Can anyone please tell me what I'm doing wrong?
First you mix C and C++ very badly, either use plain C or use C++, in C++ you can simply use new and delete.
But the reason of your error is you allocate arg_struct in one place and free it in 4 threads. You should allocate one arg_struct for each thread
Big Boss is right in the sense that he has identified the problem, but to add to/augment the reply he made.
Option 1:
Just create an arg_struct in the loop and set the members, then pass it through:
for(...)
{
struct arg_struct *args = (arg_struct*)malloc(sizeof(struct arg_struct));
args->arg1 = A;
args->arg2 = B; //set up args as now...
...
x = pthread_create(&allthreads[i], NULL, &matrixMultiplication, (void*)args);
....
}
keep the free call in the thread, but now you could then use the passed struct directly rather than creating locals in your thread.
Option 2:
It looks like you want to copy the params from the struct internally to the thread anyway so you don't need to dynamically allocate.

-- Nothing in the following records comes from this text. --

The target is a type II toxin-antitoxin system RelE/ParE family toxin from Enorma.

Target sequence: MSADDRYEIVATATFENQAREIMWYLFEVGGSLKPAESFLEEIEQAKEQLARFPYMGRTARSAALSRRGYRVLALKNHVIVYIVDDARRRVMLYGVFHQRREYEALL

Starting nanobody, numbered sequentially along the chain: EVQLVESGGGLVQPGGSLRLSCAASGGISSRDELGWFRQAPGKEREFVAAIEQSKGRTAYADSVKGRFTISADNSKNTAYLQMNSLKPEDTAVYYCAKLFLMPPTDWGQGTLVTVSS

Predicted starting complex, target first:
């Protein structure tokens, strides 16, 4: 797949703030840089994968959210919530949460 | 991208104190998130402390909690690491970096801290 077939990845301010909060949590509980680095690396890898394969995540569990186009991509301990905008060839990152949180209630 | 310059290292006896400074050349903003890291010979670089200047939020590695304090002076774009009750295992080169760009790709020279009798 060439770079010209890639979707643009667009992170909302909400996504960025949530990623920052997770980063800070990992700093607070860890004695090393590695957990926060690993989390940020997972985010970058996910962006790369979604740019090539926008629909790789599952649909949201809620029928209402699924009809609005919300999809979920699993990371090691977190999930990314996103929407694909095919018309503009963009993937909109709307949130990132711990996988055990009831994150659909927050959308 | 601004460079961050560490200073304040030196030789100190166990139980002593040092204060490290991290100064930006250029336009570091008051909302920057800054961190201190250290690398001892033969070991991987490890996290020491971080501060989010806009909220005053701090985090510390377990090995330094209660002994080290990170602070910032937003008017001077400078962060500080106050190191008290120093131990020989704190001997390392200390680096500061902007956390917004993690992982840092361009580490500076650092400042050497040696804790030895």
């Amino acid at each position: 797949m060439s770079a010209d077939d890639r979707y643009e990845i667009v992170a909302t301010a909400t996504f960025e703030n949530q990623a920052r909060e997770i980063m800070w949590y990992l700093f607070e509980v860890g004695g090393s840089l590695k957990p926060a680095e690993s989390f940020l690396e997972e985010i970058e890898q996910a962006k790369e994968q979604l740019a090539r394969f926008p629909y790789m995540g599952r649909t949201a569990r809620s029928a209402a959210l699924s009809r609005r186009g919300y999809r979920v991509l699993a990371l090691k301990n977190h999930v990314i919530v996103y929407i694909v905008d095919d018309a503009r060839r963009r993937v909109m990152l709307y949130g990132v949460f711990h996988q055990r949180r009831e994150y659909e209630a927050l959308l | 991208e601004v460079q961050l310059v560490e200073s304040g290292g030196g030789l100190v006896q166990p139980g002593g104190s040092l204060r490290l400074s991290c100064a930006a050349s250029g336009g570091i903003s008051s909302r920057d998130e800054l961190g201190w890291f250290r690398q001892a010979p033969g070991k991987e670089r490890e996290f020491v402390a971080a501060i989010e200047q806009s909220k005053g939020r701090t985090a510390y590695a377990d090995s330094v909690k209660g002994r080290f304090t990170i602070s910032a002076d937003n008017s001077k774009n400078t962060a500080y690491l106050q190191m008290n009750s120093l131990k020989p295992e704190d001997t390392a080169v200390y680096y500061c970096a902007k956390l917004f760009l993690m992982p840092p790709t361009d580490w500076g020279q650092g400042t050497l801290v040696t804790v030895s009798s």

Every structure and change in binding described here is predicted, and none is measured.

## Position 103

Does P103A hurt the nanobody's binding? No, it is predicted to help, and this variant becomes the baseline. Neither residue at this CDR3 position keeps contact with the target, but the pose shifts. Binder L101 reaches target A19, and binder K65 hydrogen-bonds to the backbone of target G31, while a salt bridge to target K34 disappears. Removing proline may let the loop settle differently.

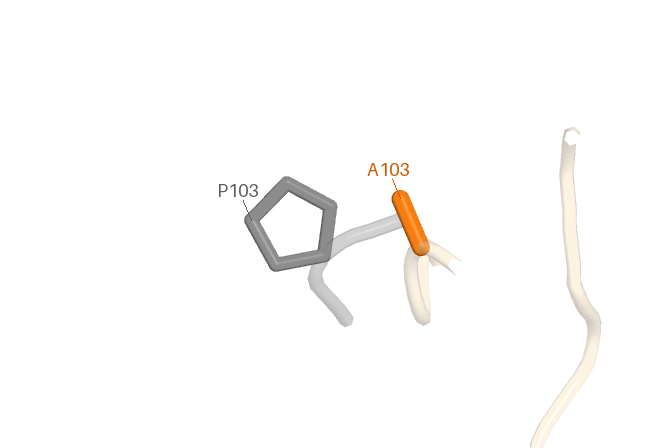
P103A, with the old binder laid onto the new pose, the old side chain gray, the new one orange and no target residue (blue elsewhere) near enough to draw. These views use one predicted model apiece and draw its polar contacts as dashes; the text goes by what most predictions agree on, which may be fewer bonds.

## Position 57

Just create an arg_struct and set the members, then pass it through:
arg_struct args;
//set up args as now...
for(...)
{
...
x = pthread_create(&allthreads[i], NULL, &matrixMultiplication, (void*)&args);
}
Then remove the free call.
However as James pointed out you would need to synchronize in the thread/parent on the structure to make sure that it wasn't changed. That would mean a Mutex or some other mechanism. So probably the move of the allocation to the for loop is easier to begin with.
Part 2:
I'm working on windows (so I can't experiment currently), but pthread_create param 3 is referring to the thread function matrixMultiplication which is defined as void* matrixMultiplication( void* ); - it looks correct to me (signature wise) from the man pages online, void* fn (void* )
I think I'll have to defer to someone else on your second error. Made this post a comunnity wiki entry so answer can be put into this if desired.
It's not clear to me what you are trying to do. You start some threads,
then you return from main (exiting the process) before getting any
results from them.
In this case, I'ld probably not use any dynamic allocation, directly.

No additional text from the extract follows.